Cocoa flavanols (also known as flavan-3-ols) can be found in
high concentrations in grape juice, wine, various berries, and especially
cocoa. In cocoa, the flavanols consist of monomers like epicatechin, dimmers,
and oligomers; the latter are called procyanidins and are responsible for the
bitter flavor of cocoa. Conventional chocolate processing can markedly reduce
the levels of flavanols. Detrimental effects to flavanol content include
fermentation and roasting.
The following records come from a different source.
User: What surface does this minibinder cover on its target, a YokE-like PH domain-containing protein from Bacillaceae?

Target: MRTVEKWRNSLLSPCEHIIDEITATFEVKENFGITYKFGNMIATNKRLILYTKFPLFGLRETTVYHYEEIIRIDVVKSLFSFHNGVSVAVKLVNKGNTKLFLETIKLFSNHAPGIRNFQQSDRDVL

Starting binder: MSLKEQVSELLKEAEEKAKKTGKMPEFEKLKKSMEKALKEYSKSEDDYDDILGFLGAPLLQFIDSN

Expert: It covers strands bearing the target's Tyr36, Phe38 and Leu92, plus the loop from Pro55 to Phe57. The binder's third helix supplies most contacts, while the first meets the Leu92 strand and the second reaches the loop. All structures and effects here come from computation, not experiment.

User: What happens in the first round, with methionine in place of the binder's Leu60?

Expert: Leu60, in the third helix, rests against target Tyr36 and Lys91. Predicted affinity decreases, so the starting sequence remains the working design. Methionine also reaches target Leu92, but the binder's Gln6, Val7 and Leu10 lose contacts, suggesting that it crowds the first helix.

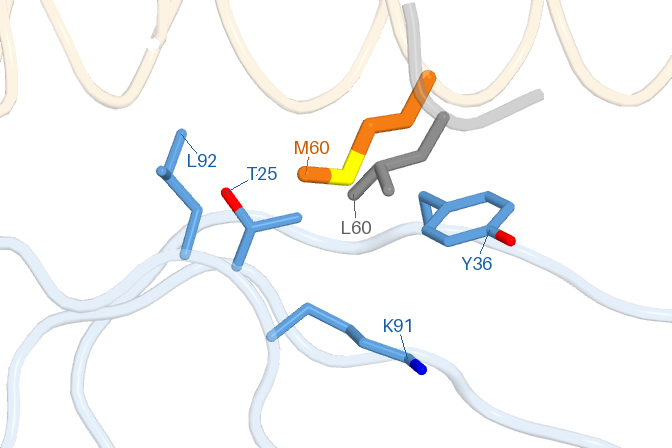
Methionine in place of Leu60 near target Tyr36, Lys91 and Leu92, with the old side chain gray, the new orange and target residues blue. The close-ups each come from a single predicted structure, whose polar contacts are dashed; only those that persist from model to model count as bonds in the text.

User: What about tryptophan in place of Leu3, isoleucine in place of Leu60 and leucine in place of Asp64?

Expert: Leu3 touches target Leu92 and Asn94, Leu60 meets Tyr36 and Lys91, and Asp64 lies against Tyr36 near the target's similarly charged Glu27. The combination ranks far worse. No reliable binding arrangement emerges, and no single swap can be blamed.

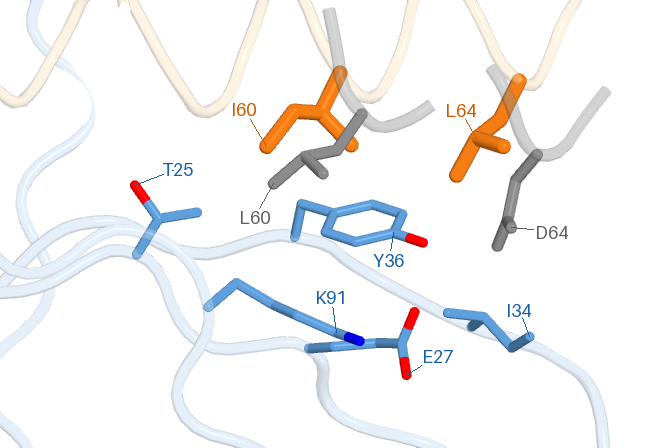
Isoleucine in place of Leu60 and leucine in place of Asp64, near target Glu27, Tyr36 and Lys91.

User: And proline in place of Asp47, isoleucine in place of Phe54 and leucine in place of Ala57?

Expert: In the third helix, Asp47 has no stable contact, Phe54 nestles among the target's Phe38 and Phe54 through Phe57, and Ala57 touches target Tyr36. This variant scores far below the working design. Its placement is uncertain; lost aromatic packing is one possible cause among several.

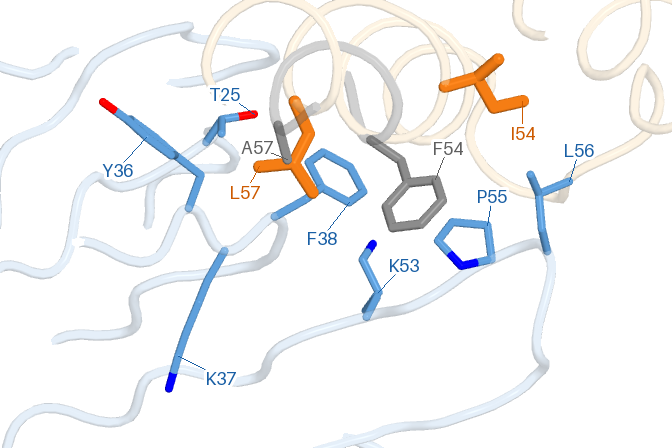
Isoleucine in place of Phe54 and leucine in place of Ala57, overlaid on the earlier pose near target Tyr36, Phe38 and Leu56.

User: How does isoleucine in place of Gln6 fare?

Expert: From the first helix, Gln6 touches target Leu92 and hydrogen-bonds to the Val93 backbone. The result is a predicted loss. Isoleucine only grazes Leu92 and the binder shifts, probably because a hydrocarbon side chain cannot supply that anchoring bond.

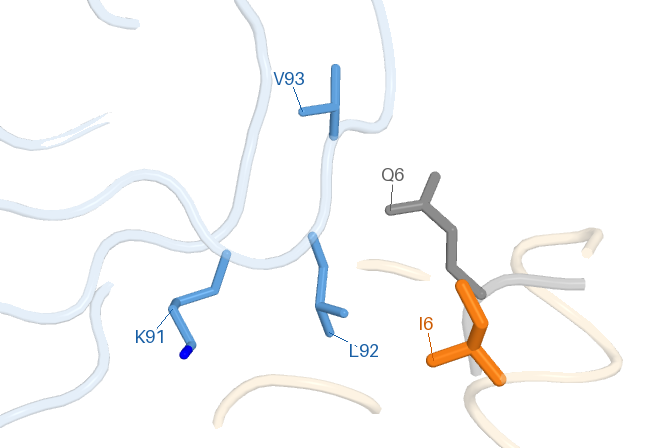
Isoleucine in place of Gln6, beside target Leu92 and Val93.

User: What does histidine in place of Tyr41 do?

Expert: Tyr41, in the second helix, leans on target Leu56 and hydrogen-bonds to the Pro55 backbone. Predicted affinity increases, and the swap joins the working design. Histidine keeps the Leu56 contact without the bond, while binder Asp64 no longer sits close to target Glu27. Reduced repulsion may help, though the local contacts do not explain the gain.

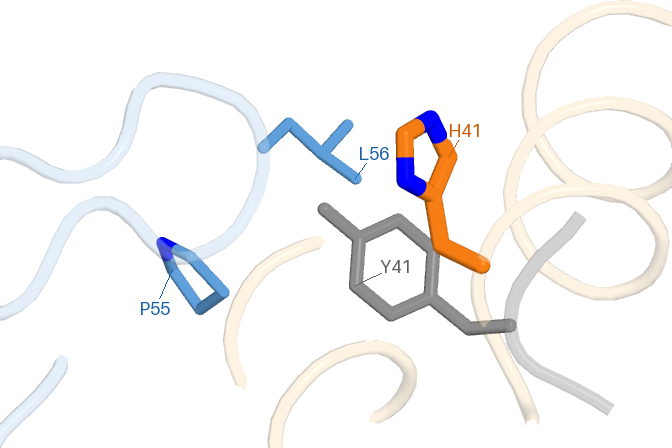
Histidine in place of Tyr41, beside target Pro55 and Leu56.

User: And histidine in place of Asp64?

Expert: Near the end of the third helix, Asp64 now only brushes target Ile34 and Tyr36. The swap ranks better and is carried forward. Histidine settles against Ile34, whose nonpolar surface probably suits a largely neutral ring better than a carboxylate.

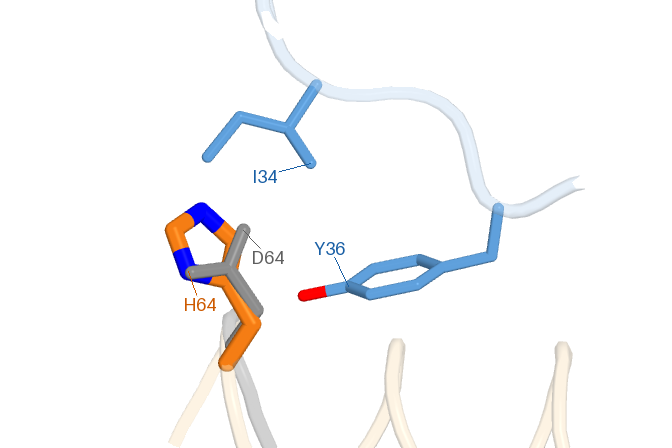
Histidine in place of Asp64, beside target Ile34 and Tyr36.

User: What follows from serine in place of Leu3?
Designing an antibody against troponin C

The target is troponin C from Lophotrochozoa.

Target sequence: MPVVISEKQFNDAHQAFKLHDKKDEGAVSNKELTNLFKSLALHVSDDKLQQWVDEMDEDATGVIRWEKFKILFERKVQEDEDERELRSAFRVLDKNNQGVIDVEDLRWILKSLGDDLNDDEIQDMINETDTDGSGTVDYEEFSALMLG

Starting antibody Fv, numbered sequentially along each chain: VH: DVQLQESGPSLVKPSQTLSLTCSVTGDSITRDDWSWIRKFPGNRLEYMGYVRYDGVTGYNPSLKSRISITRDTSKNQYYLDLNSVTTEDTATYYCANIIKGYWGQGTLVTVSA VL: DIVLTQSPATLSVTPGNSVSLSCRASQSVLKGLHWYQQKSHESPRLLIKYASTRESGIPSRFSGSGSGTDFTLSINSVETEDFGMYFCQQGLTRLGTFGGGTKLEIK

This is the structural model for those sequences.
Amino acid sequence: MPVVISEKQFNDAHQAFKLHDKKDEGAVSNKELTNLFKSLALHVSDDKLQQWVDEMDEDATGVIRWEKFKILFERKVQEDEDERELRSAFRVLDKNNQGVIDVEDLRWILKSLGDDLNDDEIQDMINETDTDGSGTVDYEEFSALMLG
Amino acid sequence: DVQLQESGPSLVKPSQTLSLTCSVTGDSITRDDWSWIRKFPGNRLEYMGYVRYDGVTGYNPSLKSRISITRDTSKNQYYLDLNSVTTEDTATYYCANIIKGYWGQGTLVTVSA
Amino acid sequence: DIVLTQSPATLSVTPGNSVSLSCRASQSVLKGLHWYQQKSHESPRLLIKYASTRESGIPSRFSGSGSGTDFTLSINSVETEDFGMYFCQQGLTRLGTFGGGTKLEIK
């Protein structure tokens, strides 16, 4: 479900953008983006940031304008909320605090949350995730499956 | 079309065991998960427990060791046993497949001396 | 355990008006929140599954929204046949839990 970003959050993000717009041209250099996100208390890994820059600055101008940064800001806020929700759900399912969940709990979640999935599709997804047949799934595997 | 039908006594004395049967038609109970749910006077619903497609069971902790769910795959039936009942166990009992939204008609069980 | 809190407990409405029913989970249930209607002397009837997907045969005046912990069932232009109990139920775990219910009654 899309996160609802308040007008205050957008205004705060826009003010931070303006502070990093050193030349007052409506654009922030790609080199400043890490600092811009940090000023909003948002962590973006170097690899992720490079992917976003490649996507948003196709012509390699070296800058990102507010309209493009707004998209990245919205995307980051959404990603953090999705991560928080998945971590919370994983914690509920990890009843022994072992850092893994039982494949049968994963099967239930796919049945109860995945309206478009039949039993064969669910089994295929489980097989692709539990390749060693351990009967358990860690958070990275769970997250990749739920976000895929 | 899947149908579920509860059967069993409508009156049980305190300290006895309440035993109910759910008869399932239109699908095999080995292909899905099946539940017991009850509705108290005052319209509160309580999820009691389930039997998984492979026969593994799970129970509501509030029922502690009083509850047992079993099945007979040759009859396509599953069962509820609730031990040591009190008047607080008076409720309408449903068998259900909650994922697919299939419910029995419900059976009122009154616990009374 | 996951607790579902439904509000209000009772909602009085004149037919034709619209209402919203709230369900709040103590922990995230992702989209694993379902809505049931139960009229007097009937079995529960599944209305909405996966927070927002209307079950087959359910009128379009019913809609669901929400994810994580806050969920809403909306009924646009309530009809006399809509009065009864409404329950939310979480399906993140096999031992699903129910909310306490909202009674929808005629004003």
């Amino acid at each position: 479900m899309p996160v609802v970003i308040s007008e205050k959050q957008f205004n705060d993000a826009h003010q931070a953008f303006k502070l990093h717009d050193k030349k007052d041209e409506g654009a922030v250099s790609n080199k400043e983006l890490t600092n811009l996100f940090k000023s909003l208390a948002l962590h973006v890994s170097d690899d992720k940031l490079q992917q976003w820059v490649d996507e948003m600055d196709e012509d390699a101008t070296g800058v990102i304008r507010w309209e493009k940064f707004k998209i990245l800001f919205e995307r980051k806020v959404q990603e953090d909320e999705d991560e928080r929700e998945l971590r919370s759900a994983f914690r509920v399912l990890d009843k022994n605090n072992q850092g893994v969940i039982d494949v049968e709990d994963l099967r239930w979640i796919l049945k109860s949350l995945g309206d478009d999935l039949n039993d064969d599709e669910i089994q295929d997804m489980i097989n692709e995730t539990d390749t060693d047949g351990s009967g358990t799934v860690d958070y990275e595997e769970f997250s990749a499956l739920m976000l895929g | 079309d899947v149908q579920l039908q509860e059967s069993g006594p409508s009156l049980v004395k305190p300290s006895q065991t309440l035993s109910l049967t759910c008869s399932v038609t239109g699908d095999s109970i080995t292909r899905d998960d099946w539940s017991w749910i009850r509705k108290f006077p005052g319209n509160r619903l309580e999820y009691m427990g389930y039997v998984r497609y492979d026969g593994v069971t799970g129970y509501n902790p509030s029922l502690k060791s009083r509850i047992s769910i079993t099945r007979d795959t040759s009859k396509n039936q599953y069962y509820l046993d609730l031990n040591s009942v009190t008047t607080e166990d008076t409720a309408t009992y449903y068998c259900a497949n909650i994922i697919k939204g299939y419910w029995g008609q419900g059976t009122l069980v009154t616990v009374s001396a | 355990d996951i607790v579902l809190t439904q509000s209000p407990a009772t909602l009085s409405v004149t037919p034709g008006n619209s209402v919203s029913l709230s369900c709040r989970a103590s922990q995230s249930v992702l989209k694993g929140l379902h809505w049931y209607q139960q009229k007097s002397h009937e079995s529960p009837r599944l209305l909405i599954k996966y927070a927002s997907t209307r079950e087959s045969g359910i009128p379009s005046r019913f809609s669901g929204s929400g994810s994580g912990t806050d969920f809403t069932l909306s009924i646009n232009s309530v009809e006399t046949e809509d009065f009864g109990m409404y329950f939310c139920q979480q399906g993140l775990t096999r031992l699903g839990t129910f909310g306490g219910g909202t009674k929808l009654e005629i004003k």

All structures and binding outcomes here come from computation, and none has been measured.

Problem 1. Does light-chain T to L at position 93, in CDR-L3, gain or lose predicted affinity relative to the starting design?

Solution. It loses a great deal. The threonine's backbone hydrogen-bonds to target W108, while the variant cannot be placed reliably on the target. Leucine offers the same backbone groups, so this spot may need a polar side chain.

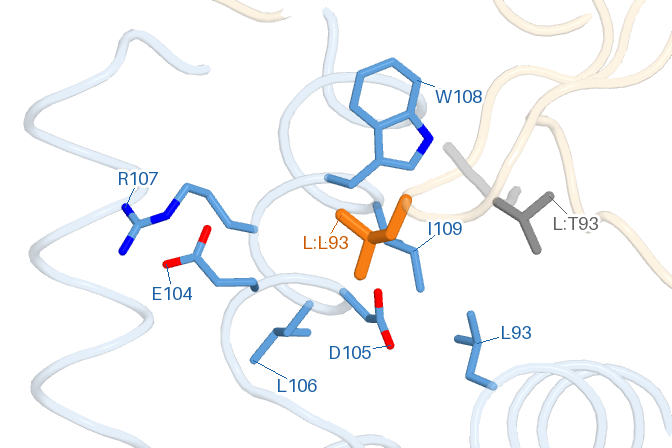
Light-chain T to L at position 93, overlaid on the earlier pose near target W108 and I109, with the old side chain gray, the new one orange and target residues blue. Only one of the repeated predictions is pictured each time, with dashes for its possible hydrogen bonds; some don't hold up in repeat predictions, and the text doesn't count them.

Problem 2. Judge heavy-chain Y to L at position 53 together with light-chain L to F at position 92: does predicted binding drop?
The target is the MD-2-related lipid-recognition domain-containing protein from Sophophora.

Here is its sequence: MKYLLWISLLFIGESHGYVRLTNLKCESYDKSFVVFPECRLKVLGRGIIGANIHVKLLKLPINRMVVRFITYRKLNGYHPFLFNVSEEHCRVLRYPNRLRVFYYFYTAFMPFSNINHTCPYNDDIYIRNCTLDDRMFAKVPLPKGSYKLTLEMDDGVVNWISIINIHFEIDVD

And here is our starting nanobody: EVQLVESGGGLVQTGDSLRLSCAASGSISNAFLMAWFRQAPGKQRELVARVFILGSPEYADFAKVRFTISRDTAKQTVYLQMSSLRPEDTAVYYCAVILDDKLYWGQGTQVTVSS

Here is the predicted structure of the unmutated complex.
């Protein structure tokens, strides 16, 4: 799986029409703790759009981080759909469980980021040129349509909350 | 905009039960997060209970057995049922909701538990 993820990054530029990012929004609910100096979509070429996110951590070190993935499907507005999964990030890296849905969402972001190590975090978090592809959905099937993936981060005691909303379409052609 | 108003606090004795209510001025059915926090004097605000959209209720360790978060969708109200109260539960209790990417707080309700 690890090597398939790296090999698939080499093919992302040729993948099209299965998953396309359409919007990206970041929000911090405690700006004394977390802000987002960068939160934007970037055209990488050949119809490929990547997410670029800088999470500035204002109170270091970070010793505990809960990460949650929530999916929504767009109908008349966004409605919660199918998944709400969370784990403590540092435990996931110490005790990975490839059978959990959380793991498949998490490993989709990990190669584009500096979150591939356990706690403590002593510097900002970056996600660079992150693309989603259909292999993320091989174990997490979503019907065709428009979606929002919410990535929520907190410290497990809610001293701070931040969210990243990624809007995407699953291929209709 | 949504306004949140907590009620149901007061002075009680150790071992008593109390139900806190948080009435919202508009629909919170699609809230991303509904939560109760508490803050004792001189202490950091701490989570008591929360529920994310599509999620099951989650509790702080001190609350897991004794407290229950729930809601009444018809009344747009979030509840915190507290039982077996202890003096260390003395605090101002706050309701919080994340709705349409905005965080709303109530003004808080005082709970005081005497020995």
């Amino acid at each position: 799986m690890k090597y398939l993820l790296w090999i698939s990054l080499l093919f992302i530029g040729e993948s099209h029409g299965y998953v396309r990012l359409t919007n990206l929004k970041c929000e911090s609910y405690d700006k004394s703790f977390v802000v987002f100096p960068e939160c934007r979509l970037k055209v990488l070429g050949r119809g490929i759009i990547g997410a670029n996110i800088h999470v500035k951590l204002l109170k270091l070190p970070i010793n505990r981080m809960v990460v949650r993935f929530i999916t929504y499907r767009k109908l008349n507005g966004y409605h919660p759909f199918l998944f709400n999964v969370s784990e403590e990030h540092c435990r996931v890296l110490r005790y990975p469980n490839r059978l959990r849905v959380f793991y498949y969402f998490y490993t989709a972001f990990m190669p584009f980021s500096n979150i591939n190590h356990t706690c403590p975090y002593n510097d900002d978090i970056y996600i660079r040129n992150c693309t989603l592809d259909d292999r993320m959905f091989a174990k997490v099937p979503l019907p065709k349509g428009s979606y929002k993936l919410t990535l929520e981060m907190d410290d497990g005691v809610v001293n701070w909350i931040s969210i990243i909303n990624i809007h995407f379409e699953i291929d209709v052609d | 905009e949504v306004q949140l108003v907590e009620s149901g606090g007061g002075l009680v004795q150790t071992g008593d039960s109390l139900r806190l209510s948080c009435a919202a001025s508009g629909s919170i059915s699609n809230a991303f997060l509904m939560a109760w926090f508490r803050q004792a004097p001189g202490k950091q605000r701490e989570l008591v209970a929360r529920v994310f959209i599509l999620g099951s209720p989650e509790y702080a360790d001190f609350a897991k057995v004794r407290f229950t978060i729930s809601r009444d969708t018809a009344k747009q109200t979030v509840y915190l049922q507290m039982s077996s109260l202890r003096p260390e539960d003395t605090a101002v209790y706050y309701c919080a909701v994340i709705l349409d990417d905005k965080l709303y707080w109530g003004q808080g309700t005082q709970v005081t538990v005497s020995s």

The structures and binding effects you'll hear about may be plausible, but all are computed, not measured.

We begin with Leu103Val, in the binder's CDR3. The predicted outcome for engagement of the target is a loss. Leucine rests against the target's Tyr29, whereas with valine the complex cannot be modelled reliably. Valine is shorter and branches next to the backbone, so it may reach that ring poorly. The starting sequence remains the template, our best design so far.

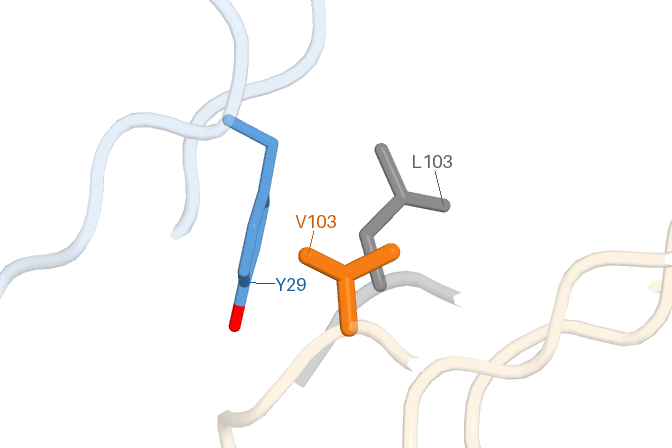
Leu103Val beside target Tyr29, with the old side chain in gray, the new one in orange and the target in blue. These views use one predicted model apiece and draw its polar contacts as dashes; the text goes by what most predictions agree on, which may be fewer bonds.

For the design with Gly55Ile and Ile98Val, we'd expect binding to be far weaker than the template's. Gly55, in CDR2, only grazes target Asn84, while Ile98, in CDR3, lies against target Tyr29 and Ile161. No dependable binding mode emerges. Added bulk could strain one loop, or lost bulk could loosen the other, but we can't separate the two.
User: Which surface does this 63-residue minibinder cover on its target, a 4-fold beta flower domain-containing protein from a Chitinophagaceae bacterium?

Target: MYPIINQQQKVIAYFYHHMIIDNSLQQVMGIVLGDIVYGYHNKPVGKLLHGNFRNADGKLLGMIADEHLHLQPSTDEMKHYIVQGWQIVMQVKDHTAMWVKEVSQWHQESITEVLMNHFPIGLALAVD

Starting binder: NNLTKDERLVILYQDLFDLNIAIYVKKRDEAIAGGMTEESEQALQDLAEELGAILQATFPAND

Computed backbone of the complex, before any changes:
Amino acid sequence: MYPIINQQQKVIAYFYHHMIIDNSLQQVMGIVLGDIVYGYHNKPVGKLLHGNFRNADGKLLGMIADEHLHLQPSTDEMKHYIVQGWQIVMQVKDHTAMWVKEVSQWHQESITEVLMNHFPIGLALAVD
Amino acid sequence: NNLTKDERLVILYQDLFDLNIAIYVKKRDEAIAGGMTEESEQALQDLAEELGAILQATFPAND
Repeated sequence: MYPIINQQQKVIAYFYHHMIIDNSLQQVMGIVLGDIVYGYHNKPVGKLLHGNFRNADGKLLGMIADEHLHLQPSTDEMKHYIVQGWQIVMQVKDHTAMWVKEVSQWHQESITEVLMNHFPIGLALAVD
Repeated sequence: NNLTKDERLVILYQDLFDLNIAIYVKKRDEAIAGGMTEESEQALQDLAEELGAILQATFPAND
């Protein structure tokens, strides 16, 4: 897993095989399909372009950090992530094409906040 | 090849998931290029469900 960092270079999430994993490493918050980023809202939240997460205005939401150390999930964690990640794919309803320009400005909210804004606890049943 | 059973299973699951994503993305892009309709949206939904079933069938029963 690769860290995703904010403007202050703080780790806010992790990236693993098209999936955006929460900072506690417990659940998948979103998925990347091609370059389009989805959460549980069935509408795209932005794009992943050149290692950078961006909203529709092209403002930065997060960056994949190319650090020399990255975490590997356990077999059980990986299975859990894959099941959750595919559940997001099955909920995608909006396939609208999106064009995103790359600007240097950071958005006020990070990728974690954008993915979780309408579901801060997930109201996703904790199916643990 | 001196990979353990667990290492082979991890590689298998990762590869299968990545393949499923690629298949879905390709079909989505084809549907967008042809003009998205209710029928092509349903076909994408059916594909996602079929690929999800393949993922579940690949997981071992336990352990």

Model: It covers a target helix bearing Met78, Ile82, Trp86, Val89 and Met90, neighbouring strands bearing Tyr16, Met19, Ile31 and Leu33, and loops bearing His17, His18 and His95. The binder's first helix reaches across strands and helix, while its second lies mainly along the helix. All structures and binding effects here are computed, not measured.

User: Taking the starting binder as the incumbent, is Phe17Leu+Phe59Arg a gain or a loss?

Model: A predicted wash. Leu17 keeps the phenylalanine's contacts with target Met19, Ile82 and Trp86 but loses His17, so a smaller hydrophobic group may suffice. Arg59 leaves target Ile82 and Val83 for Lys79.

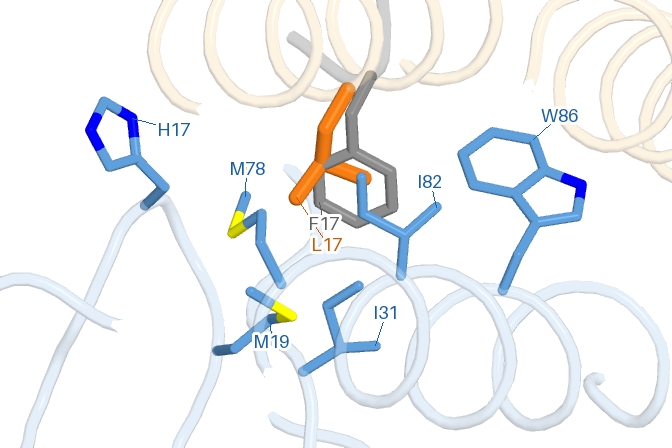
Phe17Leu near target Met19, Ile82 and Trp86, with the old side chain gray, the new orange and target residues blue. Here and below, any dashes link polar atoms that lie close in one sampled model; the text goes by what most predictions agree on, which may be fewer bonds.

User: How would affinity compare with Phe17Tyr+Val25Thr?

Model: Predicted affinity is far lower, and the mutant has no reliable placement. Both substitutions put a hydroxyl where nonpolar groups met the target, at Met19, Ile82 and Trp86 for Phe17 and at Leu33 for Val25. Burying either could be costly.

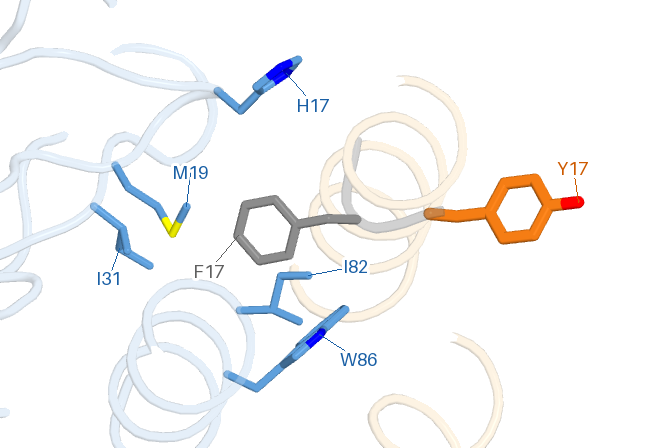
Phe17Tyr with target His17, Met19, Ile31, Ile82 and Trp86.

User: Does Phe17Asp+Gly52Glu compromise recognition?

The location where the cacao beans are grown also
determines the flavanol content.
Functional impairment of the
endothelium, the layer of cells lining the blood
vessels and heart, is a first step in atherosclerotic changes and is
positively affected by nitric oxide.Cocoa
consumption has been shown to affect nitric oxide levels, increasing its
production and metabolites in humans. Endothelial function and circulation were
concurrently improved in a number of studies. Cocoa flavanols also improved
circulation to the brain in elderly subjects, suggesting protection against
dementia and stroke. Platelet dysfunction is another indicator of
atherosclerotic disease, and several in vivo studies showed that cocoa inhibits
platelet aggregation and adhesion. Cocoa
was also correlated with lowered blood pressure in a number of studies, with some
evidence for reduced insulin resistance. It also displayed antioxidant
properties, increasing overall antioxidant capacity and decreasing several
markers of oxidation. Cocoa butter, the fat portion of cocoa, appears not to
adversely affect cholesterol.
Many positive effects of cocoa intake on the cardiovascular
system have been documented, including a reduction in platelet aggregation and
improvements in endothelial function, blood pressure, insulin resistance, and
blood lipids. Current evidence suggests that these beneficial health effects
are attributed to the flavanol content of cocoa, particularly epicatechin,
which increases the bioavailability of nitric oxide. However, it should be
noted that cocoa contains many other active substances, including theobromine
and magnesium. In studies, the exact content of flavanols and plasma flavanol
concentration should be reported. Furthermore, wholesale recommendations to
consume flavanol supplements are premature because of the potential pro-oxidant
effects of large quantity intake. Commercially available chocolate can have a
high sugar and fat content, which can induce weight gain and dental caries,
whereas cocoa has a low sugar and fat content and is thus preferred.